Our leadership and advisory teams are comprised of uranium and precious metals exploration experts with the capital markets experience and the technical talent for acquiring and exploring early-stage properties.
Stallion offers optionality with the Horse Heaven gold project in Idaho that neighbours a world class gold deposit, offering exposure to upside potential from district advancement with limited capital expenditures.
For more information visit stallionuranium.com or contact:
Drew Zimmerman
Chief Executive Officer
778-686-0973
info@stallionuranium.com
Neither the TSX Venture Exchange nor its Regulation Services Provider (as that term is defined in the policies of the TSX Venture Exchange) accepts responsibility for the adequacy or accuracy of this release.

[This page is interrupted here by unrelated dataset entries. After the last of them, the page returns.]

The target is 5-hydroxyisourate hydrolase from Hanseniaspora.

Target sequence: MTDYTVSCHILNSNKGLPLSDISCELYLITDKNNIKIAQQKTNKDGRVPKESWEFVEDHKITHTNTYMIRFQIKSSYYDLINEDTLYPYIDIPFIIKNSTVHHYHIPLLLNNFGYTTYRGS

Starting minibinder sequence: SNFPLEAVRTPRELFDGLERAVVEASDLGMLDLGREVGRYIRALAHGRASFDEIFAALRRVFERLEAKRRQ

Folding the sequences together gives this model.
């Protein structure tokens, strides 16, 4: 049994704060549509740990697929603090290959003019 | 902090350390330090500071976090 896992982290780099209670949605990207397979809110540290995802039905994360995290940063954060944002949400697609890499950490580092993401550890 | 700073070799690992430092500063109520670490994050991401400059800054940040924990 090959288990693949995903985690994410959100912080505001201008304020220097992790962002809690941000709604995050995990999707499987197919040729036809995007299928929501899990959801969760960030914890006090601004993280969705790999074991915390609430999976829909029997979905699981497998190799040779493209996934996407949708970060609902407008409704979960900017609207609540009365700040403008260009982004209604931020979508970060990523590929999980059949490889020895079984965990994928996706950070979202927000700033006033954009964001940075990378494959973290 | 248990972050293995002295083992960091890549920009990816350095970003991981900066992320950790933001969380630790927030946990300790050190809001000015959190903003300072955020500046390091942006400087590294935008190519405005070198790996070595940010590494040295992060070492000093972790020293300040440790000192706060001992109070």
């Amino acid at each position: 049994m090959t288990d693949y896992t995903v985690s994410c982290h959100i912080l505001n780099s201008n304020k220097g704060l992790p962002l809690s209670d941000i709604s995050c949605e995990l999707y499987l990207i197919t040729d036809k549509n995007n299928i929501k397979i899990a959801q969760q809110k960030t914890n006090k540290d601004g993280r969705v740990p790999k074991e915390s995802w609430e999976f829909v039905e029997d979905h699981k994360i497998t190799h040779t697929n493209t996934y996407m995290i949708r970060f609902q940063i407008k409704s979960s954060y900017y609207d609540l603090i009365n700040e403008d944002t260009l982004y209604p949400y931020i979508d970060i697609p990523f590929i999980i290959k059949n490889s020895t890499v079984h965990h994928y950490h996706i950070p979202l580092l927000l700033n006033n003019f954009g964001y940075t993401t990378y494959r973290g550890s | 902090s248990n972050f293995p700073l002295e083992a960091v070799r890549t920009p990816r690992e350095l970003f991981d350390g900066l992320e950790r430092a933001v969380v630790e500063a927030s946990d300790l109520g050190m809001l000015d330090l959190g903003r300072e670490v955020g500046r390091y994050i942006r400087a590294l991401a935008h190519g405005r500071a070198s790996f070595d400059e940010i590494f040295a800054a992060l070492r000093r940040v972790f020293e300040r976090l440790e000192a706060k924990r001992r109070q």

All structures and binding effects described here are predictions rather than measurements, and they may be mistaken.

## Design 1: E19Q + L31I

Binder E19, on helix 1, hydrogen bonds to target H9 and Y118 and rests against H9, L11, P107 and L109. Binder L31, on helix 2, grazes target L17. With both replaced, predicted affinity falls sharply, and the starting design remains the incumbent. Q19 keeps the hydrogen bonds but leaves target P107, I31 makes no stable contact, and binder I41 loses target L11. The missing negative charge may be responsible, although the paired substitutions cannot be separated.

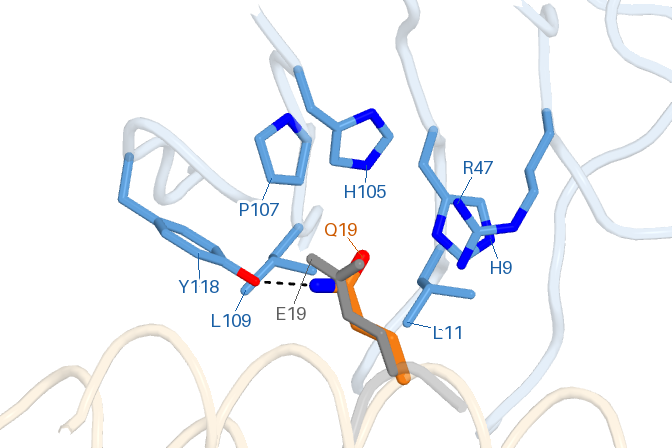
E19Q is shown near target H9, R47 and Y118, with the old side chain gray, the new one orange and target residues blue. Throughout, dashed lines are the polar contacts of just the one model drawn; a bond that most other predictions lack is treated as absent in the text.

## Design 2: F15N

This news release contains forward-looking statements and forward-looking information within the meaning of Canadian securities legislation (collectively, “forward-looking statements”) that relate to the Company’s current expectations and views of future events. Any statements that express, or involve discussions as to, expectations, beliefs, plans, objectives, assumptions or future events or performance (often, but not always, through the use of words or phrases such as “will likely result”, “are expected to”, “expects”, “will continue”, “is anticipated”, “anticipates”, “believes”, “estimated”, “intends”, “plans”, “forecast”, “projection”, “strategy”, “objective” and “outlook”) are not historical facts and may be forward-looking statements and may involve estimates, assumptions and uncertainties which could cause actual results or outcomes to differ materially from those expressed in such forward-looking statements. No assurance can be given that these expectations will prove to be correct and such forward-looking statements included in this material change report should not be unduly relied upon. These statements speak only as of the date they are made.
Forward-looking statements are based on a number of assumptions and are subject to a number of risks and uncertainties, many of which are beyond the Company’s control, which could cause actual results and events to differ materially from those that are disclosed in or implied by such forward-looking statements. The Company undertakes no obligation to update or revise any forward-looking statements, whether as a result of new information, future events or otherwise, except as may be required by law. New factors emerge from time to time, and it is not possible for the Company to predict all of them, or assess the impact of each such factor or the extent to which any factor, or combination of factors, may cause results to differ materially from those contained in any forward-looking statement. Any forward-looking statements contained in this presentation are expressly qualified in their entirety by this cautionary statement.